Comissão aprova lei que restringe herança a condenados por homicídio de familiares

Sede da Câmara dos Deputados em Brasília.
Comissão de Constituição e Justiça e de Cidadania (CCJ) da Câmara dos Deputados.

Projeto conhecido como 'Lei Suzane von Richthofen' avança na Câmara dos Deputados e estende restrições a parentes colaterais. Decisão visa coibir ganhos patrimoniais de condenados por crimes contra familiares.

A Comissão de Constituição e Justiça e de Cidadania (CCJ) da Câmara dos Deputados aprovou, nesta terça-feira (16/06/2026), o parecer ao Projeto de Lei 23/2026, apelidado de "Lei Suzane von Richthofen". A iniciativa amplia as restrições para que pessoas condenadas por homicídio contra seus familiares possam receber herança. A decisão, que visa proteger a dignidade e os valores familiares, impacta diretamente a possibilidade de criminosos lucrarem com o legado de suas vítimas e outros parentes.
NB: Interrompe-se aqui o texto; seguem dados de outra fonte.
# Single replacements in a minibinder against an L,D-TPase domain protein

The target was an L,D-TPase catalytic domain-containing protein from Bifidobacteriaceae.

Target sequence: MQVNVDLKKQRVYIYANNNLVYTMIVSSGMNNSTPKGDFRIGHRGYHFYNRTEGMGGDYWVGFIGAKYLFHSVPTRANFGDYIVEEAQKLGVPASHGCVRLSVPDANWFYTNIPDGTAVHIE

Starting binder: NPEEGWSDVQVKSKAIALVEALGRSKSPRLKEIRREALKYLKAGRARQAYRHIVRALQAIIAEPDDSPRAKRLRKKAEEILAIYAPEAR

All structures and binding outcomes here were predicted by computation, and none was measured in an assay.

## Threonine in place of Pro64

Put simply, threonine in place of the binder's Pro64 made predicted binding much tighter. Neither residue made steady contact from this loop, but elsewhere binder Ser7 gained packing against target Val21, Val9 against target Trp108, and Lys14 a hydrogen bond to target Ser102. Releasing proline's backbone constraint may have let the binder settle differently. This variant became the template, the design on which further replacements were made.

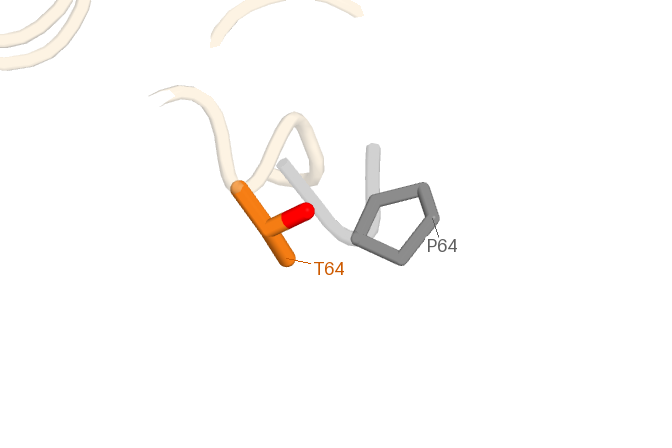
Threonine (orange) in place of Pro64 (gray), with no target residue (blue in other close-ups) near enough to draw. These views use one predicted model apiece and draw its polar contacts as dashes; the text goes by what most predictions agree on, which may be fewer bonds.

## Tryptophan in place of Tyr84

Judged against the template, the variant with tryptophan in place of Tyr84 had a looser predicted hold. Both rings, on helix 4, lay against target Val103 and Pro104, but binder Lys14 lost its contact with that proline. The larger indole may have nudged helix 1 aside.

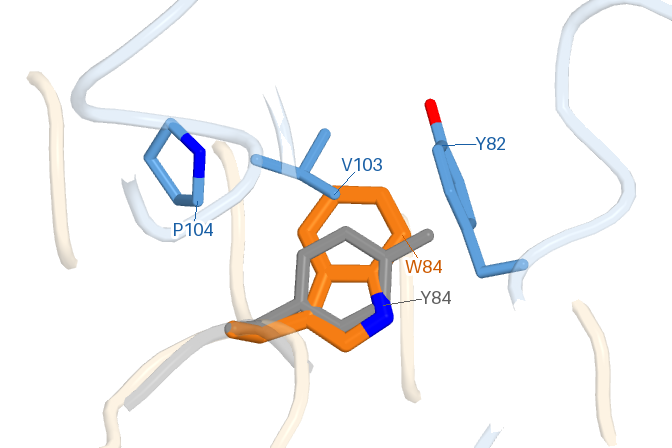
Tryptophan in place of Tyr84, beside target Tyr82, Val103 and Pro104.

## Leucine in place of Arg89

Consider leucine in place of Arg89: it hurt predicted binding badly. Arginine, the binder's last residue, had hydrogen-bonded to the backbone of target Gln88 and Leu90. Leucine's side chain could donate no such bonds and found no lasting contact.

O texto aprovado altera o Código Civil para estender o instituto da indignidade. Agora, a medida impede que condenados por matar um familiar possam herdar bens de parentes colaterais de até quarto grau, como irmãos, tios, sobrinhos e primos. Essa ampliação visa evitar que atos cruéis contra um membro da família resultem em benefícios patrimoniais para o agressor, mesmo que de forma indireta.

Atualmente, a exclusão por indignidade se limita a casos de homicídio doloso ou tentativa contra o autor da herança, seu cônjuge, companheiro, ascendentes ou descendentes. O substitutivo aprovado pela CCJ expande esse alcance, corrigindo o que a relatora Laura Carneiro (PSD-RJ) descreve como uma omissão "gravemente atentatória à moralidade, à solidariedade familiar e à boa-fé" no Código Civil.
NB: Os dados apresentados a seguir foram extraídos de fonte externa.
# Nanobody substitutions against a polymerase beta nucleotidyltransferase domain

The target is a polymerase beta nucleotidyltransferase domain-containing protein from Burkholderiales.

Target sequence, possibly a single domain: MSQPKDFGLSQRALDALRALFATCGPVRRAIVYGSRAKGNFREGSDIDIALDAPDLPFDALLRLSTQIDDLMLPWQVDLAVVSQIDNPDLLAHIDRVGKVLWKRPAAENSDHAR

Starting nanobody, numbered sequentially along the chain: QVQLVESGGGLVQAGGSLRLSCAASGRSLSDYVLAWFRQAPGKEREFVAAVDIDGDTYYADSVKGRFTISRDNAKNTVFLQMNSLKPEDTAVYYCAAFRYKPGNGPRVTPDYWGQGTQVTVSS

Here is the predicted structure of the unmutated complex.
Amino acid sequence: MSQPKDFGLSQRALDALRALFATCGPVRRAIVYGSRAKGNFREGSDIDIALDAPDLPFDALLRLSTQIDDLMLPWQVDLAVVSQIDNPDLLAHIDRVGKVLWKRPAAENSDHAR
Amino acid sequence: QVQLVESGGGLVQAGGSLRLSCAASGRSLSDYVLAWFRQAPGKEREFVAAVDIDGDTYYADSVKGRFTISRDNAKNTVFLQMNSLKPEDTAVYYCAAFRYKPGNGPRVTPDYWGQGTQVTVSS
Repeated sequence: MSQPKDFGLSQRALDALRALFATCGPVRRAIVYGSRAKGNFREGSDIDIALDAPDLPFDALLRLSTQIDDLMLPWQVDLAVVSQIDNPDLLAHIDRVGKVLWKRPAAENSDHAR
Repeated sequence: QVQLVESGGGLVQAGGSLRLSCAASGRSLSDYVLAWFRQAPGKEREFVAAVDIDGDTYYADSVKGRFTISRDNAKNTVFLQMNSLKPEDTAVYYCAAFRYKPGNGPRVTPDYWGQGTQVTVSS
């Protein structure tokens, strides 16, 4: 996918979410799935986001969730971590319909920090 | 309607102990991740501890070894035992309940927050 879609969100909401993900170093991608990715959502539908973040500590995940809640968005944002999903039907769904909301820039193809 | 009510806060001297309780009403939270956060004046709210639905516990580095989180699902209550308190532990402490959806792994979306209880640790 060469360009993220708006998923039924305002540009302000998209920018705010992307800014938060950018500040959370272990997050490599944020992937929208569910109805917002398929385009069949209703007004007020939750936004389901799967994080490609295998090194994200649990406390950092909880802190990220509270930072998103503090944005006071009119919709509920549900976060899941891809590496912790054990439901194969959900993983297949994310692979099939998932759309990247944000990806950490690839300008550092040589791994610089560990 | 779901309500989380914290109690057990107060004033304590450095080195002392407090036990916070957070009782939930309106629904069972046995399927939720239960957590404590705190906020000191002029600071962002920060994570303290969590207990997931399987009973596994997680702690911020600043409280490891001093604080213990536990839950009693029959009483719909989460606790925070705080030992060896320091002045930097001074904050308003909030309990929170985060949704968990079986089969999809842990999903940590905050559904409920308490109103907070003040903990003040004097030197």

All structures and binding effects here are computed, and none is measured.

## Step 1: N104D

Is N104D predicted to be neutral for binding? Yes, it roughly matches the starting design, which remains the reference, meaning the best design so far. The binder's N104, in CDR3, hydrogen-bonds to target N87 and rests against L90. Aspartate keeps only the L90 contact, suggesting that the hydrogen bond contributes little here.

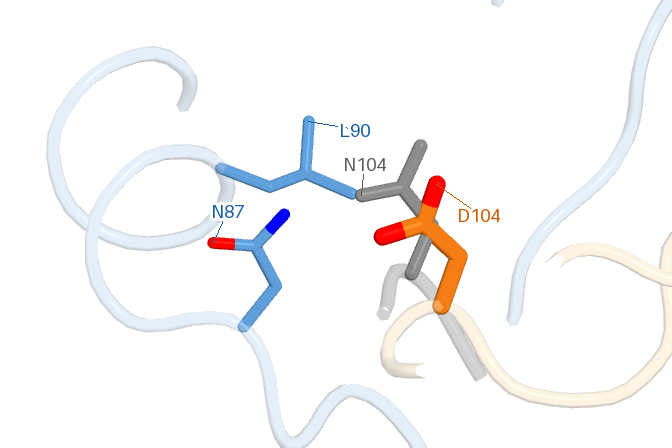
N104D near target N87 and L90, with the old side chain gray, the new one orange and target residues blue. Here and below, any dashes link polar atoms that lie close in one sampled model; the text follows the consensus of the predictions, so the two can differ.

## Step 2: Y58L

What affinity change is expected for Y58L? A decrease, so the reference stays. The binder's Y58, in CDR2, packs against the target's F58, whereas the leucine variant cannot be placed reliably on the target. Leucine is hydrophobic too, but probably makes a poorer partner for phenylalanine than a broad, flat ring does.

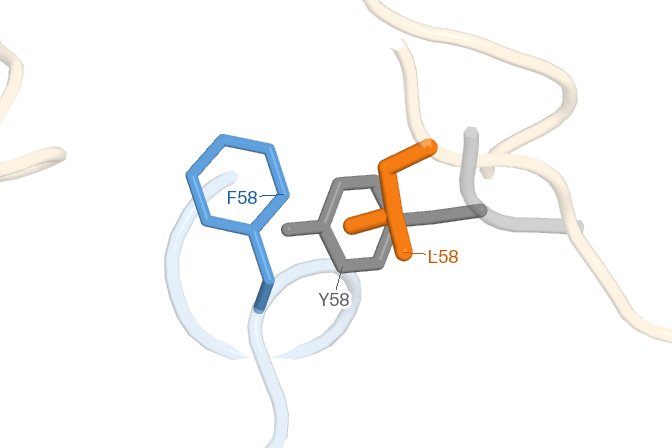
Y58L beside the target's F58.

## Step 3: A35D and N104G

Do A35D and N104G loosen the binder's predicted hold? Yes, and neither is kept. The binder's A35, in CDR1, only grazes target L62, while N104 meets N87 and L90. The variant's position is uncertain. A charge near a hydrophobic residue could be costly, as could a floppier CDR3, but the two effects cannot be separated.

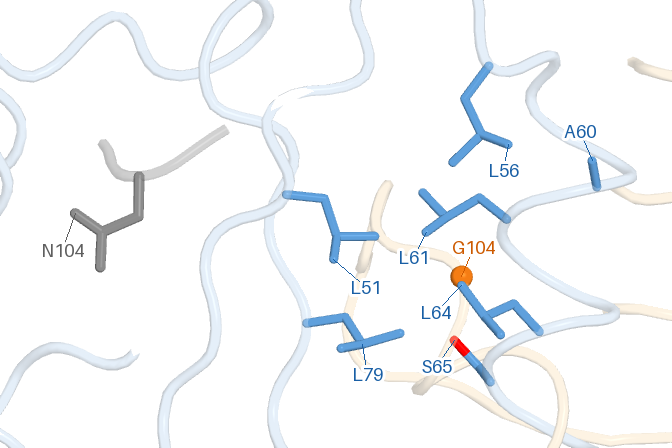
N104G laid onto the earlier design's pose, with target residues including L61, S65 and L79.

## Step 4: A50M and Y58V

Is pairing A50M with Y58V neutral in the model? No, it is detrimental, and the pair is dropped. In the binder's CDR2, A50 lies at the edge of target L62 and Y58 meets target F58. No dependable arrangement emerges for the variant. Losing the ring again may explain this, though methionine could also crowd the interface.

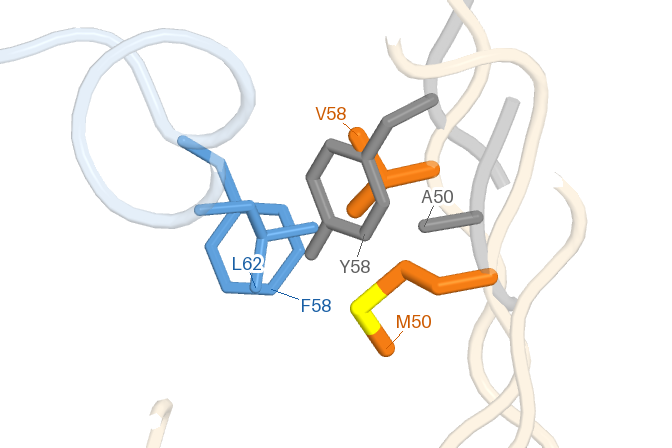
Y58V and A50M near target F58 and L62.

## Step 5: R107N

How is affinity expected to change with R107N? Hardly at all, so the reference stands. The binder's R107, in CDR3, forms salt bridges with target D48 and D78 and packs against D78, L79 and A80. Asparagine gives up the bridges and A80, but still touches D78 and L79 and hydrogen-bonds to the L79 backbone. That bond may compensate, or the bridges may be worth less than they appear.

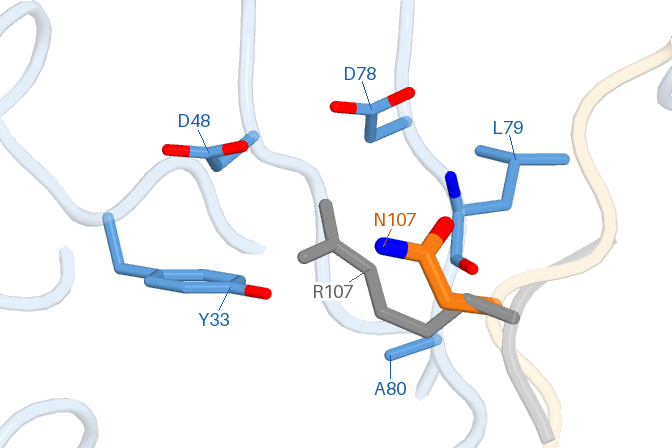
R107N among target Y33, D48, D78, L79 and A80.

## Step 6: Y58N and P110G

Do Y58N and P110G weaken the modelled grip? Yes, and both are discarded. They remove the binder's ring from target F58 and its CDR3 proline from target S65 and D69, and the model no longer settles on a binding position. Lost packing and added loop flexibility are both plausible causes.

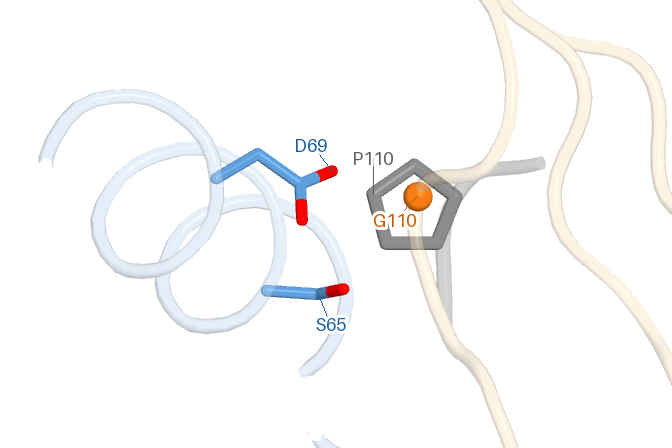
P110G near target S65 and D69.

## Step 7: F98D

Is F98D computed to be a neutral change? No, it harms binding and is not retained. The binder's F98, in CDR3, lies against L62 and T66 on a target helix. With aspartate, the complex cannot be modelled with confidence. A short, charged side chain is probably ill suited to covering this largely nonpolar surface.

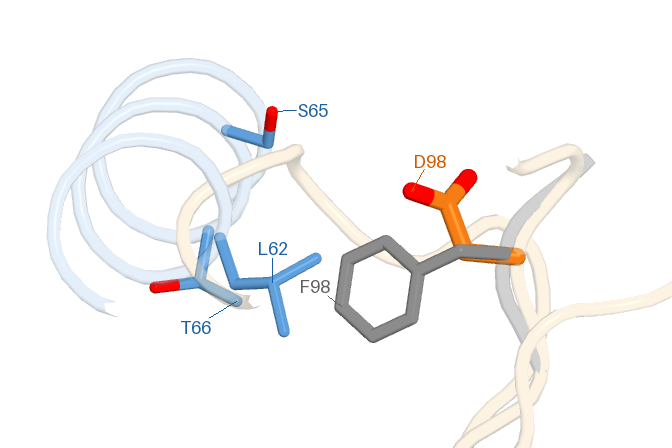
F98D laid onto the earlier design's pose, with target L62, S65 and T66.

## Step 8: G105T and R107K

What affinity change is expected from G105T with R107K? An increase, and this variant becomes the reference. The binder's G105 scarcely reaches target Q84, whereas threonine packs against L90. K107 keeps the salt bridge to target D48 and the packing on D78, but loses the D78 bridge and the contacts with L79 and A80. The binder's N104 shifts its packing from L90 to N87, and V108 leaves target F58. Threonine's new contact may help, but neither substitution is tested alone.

A proposta ganhou notoriedade em referência ao caso de Suzane von Richthofen, condenada pelo assassinato dos pais em 2002, após repercussão sobre a possibilidade de ela herdar parte do patrimônio de um tio. A legislação busca, portanto, impedir situações onde condenados por crimes hediondos contra a família possam se beneficiar financeiramente de seus legados.

A relatora optou por manter a ampliação do instituto da indignidade, mas rejeitou outras propostas que poderiam levar a exclusões excessivas da herança, considerando-as desproporcionais em casos sem relação direta com sucessões familiares.

A tramitação do projeto ainda não é definitiva. Após a aprovação na CCJ, a proposta segue para outras etapas. Se não houver interposição de recurso, o texto será analisado pelo plenário da Câmara e, posteriormente, pelos senadores. A definição sobre sua entrada em vigor dependerá de sua aprovação final e sanção presidencial.